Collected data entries
▬▬▬▬▬▬▬▬▬▬

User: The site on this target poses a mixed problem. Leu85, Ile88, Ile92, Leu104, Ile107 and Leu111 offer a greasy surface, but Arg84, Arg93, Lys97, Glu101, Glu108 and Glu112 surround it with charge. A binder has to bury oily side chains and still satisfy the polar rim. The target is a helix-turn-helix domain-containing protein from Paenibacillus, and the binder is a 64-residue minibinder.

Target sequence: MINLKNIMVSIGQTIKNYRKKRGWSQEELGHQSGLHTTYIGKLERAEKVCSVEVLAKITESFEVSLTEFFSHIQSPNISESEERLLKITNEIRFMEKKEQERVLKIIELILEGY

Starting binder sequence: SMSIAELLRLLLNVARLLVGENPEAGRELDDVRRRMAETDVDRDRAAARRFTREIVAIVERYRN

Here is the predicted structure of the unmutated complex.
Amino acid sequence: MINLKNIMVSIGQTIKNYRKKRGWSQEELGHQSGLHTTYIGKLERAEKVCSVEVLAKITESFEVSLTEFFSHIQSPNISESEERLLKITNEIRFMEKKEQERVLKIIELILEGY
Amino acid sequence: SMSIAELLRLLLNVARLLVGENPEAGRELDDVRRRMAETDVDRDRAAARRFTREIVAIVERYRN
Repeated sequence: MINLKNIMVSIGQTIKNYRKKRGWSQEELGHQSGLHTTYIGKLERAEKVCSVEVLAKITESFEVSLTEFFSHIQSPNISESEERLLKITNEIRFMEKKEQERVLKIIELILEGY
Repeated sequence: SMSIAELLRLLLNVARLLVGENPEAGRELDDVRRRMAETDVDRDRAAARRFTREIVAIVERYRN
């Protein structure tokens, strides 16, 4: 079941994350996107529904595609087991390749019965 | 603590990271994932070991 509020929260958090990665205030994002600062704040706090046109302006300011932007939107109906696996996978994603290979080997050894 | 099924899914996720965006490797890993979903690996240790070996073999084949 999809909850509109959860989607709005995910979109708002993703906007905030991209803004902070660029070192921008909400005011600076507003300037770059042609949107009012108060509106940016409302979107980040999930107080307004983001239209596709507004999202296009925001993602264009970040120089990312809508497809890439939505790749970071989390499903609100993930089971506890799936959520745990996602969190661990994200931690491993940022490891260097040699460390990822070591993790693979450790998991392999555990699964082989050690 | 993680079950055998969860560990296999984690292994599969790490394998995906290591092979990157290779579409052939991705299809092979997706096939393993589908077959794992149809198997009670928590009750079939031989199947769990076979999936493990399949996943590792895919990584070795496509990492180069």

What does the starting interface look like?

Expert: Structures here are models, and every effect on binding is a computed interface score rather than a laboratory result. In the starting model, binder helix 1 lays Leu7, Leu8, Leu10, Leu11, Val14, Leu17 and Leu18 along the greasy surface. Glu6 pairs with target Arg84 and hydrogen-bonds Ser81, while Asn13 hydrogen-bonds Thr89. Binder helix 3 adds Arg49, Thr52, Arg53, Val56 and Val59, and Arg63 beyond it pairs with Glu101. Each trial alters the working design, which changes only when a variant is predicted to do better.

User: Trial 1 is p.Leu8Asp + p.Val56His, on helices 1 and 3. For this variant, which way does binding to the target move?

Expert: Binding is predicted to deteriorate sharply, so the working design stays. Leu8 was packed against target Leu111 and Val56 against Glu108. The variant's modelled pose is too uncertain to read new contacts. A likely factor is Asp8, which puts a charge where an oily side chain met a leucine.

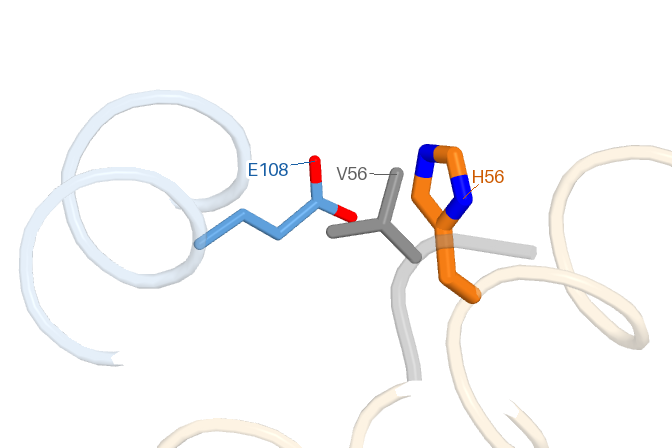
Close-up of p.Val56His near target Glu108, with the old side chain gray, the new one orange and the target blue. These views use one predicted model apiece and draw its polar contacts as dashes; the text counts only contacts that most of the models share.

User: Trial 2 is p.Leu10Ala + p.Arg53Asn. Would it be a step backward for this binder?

▬▬▬▬▬▬▬▬▬▬

WORK INSTRUCTIONS:
Each entry shown above must be quoted exactly, with its pictures left out.

YOUR SOLUTION:
User: The site on this target poses a mixed problem. Leu85, Ile88, Ile92, Leu104, Ile107 and Leu111 offer a greasy surface, but Arg84, Arg93, Lys97, Glu101, Glu108 and Glu112 surround it with charge. A binder has to bury oily side chains and still satisfy the polar rim. The target is a helix-turn-helix domain-containing protein from Paenibacillus, and the binder is a 64-residue minibinder.

Target sequence: MINLKNIMVSIGQTIKNYRKKRGWSQEELGHQSGLHTTYIGKLERAEKVCSVEVLAKITESFEVSLTEFFSHIQSPNISESEERLLKITNEIRFMEKKEQERVLKIIELILEGY

Starting binder sequence: SMSIAELLRLLLNVARLLVGENPEAGRELDDVRRRMAETDVDRDRAAARRFTREIVAIVERYRN

Here is the predicted structure of the unmutated complex.
Amino acid sequence: MINLKNIMVSIGQTIKNYRKKRGWSQEELGHQSGLHTTYIGKLERAEKVCSVEVLAKITESFEVSLTEFFSHIQSPNISESEERLLKITNEIRFMEKKEQERVLKIIELILEGY
Amino acid sequence: SMSIAELLRLLLNVARLLVGENPEAGRELDDVRRRMAETDVDRDRAAARRFTREIVAIVERYRN
Repeated sequence: MINLKNIMVSIGQTIKNYRKKRGWSQEELGHQSGLHTTYIGKLERAEKVCSVEVLAKITESFEVSLTEFFSHIQSPNISESEERLLKITNEIRFMEKKEQERVLKIIELILEGY
Repeated sequence: SMSIAELLRLLLNVARLLVGENPEAGRELDDVRRRMAETDVDRDRAAARRFTREIVAIVERYRN
């Protein structure tokens, strides 16, 4: 079941994350996107529904595609087991390749019965 | 603590990271994932070991 509020929260958090990665205030994002600062704040706090046109302006300011932007939107109906696996996978994603290979080997050894 | 099924899914996720965006490797890993979903690996240790070996073999084949 999809909850509109959860989607709005995910979109708002993703906007905030991209803004902070660029070192921008909400005011600076507003300037770059042609949107009012108060509106940016409302979107980040999930107080307004983001239209596709507004999202296009925001993602264009970040120089990312809508497809890439939505790749970071989390499903609100993930089971506890799936959520745990996602969190661990994200931690491993940022490891260097040699460390990822070591993790693979450790998991392999555990699964082989050690 | 993680079950055998969860560990296999984690292994599969790490394998995906290591092979990157290779579409052939991705299809092979997706096939393993589908077959794992149809198997009670928590009750079939031989199947769990076979999936493990399949996943590792895919990584070795496509990492180069």

What does the starting interface look like?

Expert: Structures here are models, and every effect on binding is a computed interface score rather than a laboratory result. In the starting model, binder helix 1 lays Leu7, Leu8, Leu10, Leu11, Val14, Leu17 and Leu18 along the greasy surface. Glu6 pairs with target Arg84 and hydrogen-bonds Ser81, while Asn13 hydrogen-bonds Thr89. Binder helix 3 adds Arg49, Thr52, Arg53, Val56 and Val59, and Arg63 beyond it pairs with Glu101. Each trial alters the working design, which changes only when a variant is predicted to do better.

User: Trial 1 is p.Leu8Asp + p.Val56His, on helices 1 and 3. For this variant, which way does binding to the target move?

Expert: Binding is predicted to deteriorate sharply, so the working design stays. Leu8 was packed against target Leu111 and Val56 against Glu108. The variant's modelled pose is too uncertain to read new contacts. A likely factor is Asp8, which puts a charge where an oily side chain met a leucine.

Close-up of p.Val56His near target Glu108, with the old side chain gray, the new one orange and the target blue. These views use one predicted model apiece and draw its polar contacts as dashes; the text counts only contacts that most of the models share.

User: Trial 2 is p.Leu10Ala + p.Arg53Asn. Would it be a step backward for this binder?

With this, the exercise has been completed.